The trip was full of these types of occurrences. I took Tylenol P.M. thinking it would replace the anxiety medication I left at home, and then had to walk the Vegas strip and watch a burlesque show high on P.M. medicine. Once I got my medicine by calling home, I overcompensated and took too much and in the morning I was found sleeping in a bed with a scorpion and once alerted I barely flinched. A few days later I lost two nights of sleep worrying about a well known female hotel ghost raping me because I read she was into male visitors, and various other bizarre events occurred on our two week married victory lap.

I have been able to create a witty and humorous persona to compensate for the darker side of myself, and in general through this I believe I have been able to make my default personality the bright one, as opposed to letting the dark one reign supreme. There are a lot more events in the spectrum of these dark episodes that are not funny, and those moments make me wish away any comedic skill to be able to never feel the darkness again, but I do admit I am grateful for being able to strike the balance I have.

The hardest part in all of this is that when things are good, you worry that lurking around any corner is the hockey masked killer waiting to ambush you with his machete made of hopelessness and panic. When things are bad, your brain chemistry seems to change as you are in the embrace of it, and you forget ever feeling good before. There is a pervasive feeling that nothing good will ever come again. American existential psychologist Rollo May summed it up best when he said “Depression is the inability to construct a future.”

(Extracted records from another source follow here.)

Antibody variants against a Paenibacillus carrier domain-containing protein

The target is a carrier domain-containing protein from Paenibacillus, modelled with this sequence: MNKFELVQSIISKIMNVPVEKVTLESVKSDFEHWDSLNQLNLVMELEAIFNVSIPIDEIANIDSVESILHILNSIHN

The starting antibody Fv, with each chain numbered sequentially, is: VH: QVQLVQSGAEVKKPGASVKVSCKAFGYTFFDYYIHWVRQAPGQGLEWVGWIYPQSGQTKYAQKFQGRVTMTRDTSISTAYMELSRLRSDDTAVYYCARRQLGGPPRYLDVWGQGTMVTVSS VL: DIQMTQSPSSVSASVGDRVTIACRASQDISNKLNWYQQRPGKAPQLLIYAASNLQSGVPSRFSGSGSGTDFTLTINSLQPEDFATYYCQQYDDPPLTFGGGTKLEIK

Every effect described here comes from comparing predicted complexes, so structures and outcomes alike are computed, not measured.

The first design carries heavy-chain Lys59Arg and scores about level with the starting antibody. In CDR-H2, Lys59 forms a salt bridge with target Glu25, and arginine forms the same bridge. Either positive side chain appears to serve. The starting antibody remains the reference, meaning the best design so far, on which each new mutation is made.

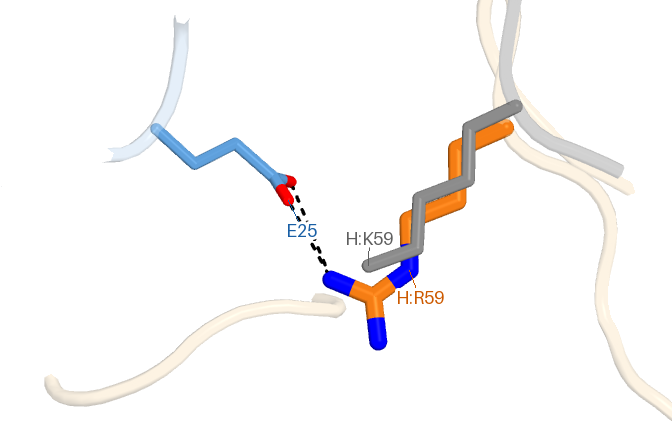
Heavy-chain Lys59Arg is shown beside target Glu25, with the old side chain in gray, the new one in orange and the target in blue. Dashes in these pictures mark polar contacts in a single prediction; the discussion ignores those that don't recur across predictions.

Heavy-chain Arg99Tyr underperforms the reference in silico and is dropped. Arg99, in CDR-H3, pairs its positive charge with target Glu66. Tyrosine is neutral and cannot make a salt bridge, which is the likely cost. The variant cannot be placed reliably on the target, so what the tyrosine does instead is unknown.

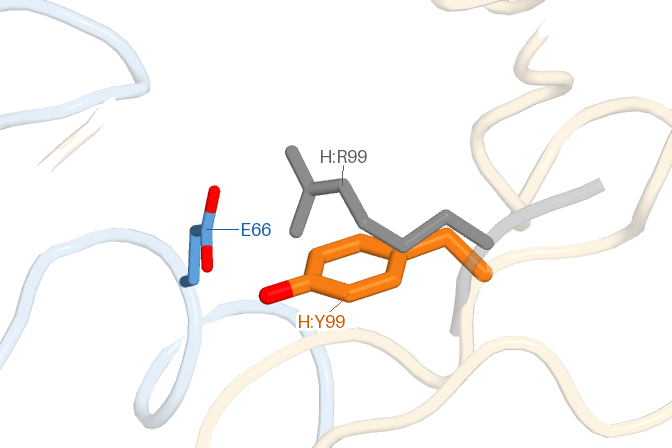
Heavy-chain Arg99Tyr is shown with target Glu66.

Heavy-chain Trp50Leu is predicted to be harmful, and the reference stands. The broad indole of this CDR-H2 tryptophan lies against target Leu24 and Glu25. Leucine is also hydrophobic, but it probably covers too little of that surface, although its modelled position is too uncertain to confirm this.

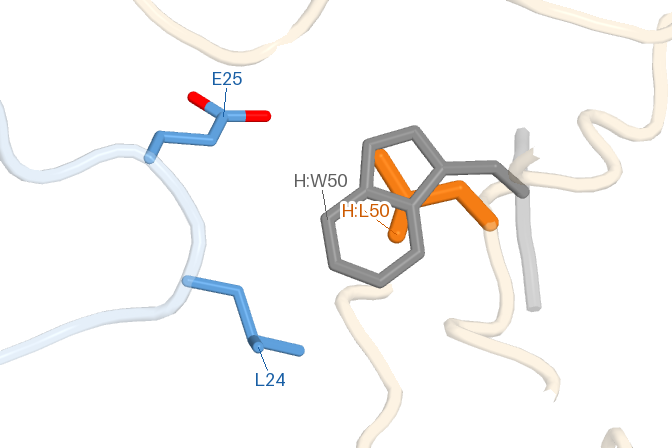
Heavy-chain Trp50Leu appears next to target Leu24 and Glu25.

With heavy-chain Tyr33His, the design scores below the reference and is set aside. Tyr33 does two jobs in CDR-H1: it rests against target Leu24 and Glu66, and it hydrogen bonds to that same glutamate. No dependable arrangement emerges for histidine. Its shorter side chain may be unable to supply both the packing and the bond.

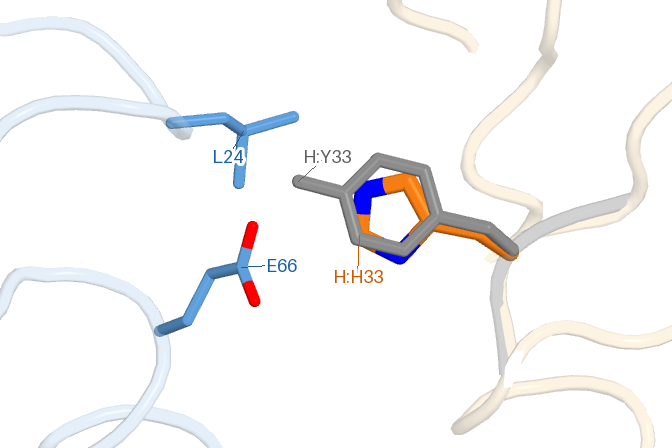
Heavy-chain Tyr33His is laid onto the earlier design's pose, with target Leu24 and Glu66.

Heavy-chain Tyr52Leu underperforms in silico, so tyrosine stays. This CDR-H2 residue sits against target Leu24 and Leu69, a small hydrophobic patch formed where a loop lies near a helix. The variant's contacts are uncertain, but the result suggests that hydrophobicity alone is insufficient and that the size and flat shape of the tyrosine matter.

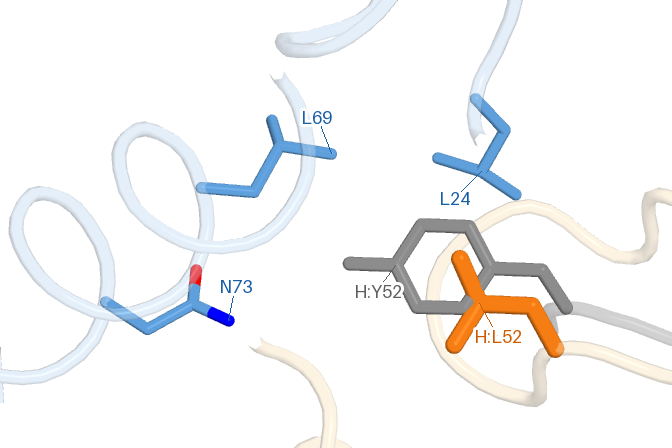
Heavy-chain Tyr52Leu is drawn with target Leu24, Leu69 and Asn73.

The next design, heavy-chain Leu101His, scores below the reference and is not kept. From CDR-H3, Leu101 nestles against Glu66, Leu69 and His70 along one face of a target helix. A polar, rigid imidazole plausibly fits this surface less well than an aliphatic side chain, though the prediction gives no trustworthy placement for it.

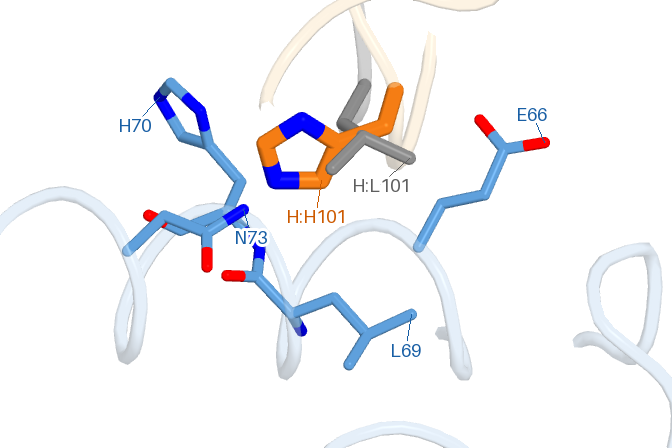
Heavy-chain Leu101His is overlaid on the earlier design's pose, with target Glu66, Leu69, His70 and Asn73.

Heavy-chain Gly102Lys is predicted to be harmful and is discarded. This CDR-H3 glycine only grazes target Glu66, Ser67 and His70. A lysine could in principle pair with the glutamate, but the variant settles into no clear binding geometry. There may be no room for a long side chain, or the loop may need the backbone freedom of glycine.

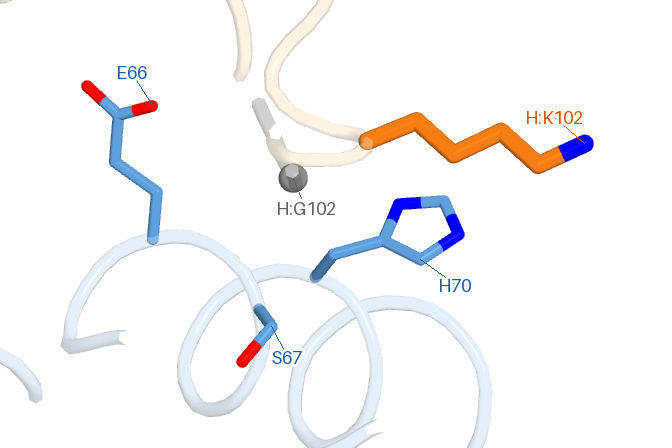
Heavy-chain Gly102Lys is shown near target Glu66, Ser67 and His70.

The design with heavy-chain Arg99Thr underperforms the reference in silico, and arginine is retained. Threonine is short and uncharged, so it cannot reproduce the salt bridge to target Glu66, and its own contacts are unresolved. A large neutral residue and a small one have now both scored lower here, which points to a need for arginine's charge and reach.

I don’t think the right response to feeling this way is to hide it. I agree that some people can overshare, and I can sometimes fall into that camp, but if you are to hold in all of the madness, I believe it changes you for good, and your default becomes the dark, not the bright. I believe that in our American culture, my experience is not unique, but I don’t see others accepting it and bringing it out of the shadows the way I attempt to, and that scares me, because I believe sooner or later, the slasher becomes the slashed, or worse, you have a “I Spit on Your Grave” revenge narrative where the only success is a high body count which we see all too often in this modern day.